For 10 years, Jim Brozek strapped his camera to his side while he worked as a laborer on Jones Island. In between cleaning and painting steel ore boats, Brozek would snap numerous photographs capturing the haunting yet peaceful atmosphere when working during winter layups. The images were taken from 1979 to 1985 and are now currently displayed at a storefront immediately west of Mo’s Irish Pub in downtown Milwaukee.
The mesmerizing images, accompanied by sounds that were taken from the interior of the boat are projected on the storefront to celebrate the first anniversary of the 730 Projection project.
“To be out there in the middle of winter painting ore boats while you’re freezing,” said Brozek. “And all this from a frozen river, it was kind of a winter wonderland outside.”
The 730 Projection project was created by Dick Blau. Bau photographed his neighborhood from his home at 730 Plankinton Ave., over a nine-year period.
“I had a balcony that overlooked this wonderful corner with two bus stops, a bar and a constant human flow,” said Blau.
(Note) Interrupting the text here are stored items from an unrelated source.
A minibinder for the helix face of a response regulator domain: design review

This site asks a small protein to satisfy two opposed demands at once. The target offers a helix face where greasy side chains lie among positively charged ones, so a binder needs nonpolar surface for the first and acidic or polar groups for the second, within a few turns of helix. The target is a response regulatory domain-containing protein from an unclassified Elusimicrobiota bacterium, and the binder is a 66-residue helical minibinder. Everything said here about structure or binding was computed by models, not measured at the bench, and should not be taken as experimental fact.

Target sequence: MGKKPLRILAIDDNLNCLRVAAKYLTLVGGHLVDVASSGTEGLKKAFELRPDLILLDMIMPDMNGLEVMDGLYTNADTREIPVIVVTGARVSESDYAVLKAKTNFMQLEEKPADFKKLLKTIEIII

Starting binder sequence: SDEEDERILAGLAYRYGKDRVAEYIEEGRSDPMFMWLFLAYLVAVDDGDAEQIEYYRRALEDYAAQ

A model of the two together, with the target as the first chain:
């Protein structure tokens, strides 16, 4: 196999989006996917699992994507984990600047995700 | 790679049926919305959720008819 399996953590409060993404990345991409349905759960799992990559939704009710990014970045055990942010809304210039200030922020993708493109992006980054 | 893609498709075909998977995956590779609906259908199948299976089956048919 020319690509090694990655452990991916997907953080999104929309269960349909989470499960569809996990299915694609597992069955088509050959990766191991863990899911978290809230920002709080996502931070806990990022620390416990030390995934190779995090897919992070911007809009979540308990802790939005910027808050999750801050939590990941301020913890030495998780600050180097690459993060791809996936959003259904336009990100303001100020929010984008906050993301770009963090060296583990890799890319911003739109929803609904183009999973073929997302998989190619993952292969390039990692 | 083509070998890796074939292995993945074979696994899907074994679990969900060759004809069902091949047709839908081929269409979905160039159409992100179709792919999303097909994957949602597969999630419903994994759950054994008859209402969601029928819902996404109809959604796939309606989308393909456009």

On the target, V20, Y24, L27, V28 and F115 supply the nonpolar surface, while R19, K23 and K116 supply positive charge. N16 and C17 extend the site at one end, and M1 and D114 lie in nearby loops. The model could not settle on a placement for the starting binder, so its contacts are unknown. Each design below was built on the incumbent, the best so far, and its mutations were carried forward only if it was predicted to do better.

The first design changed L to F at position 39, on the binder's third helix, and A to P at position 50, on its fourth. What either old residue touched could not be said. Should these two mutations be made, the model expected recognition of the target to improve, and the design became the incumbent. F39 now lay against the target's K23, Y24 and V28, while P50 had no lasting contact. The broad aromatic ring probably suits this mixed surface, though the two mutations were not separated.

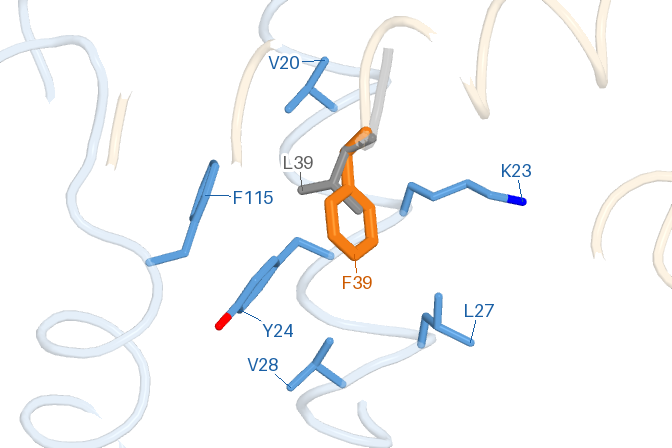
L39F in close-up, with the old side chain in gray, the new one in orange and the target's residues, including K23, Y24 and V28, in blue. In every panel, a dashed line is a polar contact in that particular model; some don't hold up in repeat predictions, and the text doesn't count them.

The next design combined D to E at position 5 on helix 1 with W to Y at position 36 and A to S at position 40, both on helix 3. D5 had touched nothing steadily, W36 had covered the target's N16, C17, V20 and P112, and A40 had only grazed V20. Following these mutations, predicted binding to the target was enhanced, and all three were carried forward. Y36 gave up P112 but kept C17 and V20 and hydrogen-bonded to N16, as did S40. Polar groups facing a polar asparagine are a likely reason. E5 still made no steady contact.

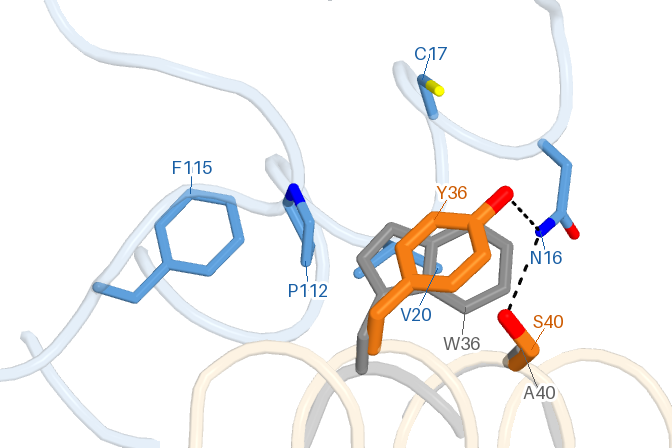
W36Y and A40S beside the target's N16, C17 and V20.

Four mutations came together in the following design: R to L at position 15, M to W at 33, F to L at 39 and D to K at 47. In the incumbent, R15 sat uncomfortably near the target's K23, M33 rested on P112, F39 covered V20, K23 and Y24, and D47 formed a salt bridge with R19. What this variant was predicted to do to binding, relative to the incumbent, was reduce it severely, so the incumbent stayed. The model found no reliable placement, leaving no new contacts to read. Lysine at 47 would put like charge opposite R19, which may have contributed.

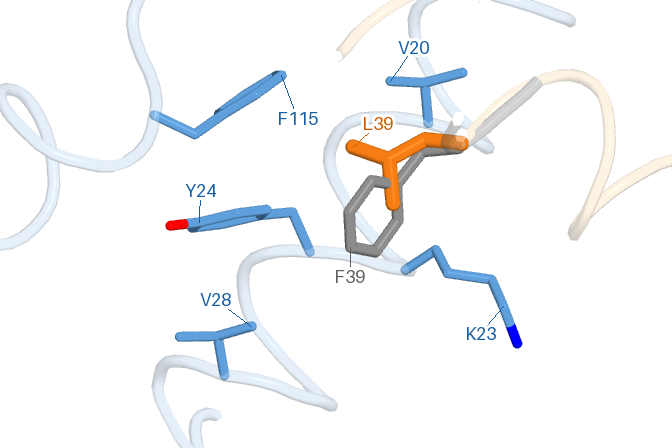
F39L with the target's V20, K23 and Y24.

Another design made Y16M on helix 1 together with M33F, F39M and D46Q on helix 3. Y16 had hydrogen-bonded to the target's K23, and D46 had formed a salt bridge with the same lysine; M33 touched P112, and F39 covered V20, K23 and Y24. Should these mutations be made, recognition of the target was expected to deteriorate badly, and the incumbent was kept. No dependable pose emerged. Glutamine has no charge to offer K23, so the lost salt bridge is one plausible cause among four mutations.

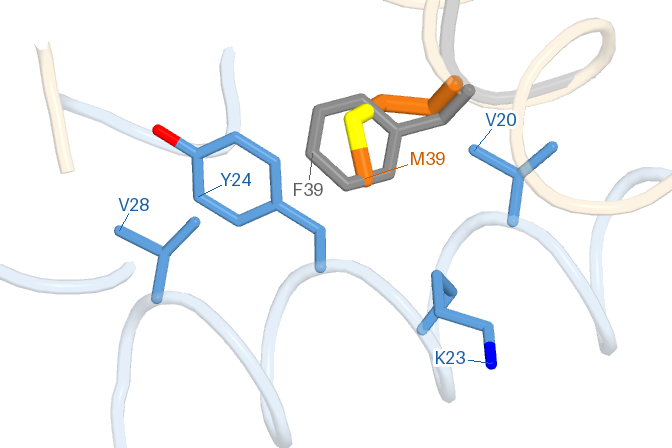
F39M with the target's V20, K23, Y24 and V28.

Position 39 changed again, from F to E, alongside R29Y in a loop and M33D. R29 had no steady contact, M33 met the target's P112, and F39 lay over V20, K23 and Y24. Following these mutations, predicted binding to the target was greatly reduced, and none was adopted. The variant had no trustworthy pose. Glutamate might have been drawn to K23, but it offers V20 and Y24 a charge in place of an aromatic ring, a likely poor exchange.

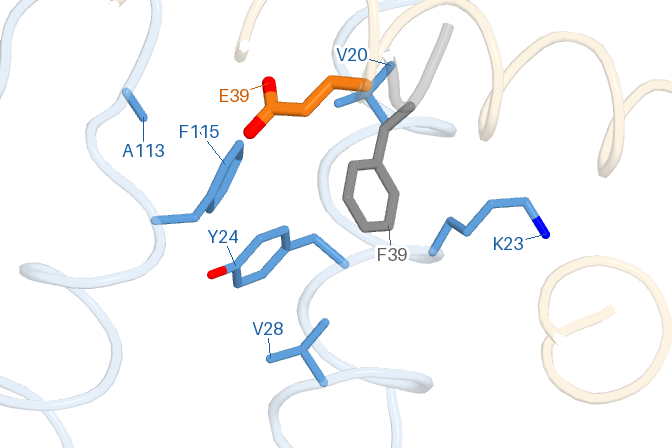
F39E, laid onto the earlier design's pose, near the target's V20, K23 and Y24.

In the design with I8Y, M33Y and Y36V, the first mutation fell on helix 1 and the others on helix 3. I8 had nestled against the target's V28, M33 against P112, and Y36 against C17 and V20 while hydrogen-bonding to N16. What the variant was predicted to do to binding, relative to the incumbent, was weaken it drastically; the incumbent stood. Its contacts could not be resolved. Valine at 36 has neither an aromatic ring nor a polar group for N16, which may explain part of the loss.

The project started when he first taped two large photographs in the lobby of his building. Once that caught on, he created a film of roughly three hundred images and decided to display the film on the monitors at Mo’s steakhouse. That decision led to an interesting idea.
“I realized that Mo’s owned a storefront just West on Wisconsin Ave, that hadn’t been rented,” said Blau. “I talked to them on setting a rear projection on one of the windows of the storefront.”
Currently, the 730 Projection is exhibiting “Winter Layup,” a film of photographs taken from Brozek when he was a laborer. The film will run from dusk till dawn until Sept. 2.
Beyond just photographing the essence of the ore boat and the workers, Brozek says he photographed to capture his own physical experience.
“I was photographing from the point of view of how maybe my body felt,” said Brozek. “Maybe my back hurt, maybe looking at the back of a worker and seeing him hunched over or something, that made me want to take some pictures of it.”
A way to enjoy the unique display of public art, Blau installed a two-seated bench for pedestrians to sit, relax and take in the images. Blau said he recalls a moment that put everything in perspective as of why he displays his work for free.
“Somebody a few months ago talked to me as I was walking by and said, ‘Did you do that?’ and I said yeah,” said Blau. “He said, ‘I was coming from my office and I had the weight of the world on my shoulders, and all of a sudden I saw your window and I just sat down on the bench and watched the whole thing. When I got up I felt lighter than air,’ but that’s the sort of thing I want to happen.”
Winter layup will be shown through Sept., 2 from dusk until dawn on a storefront immediately west of Mo’s Irish Pub, 42 W. Wisconsin Ave.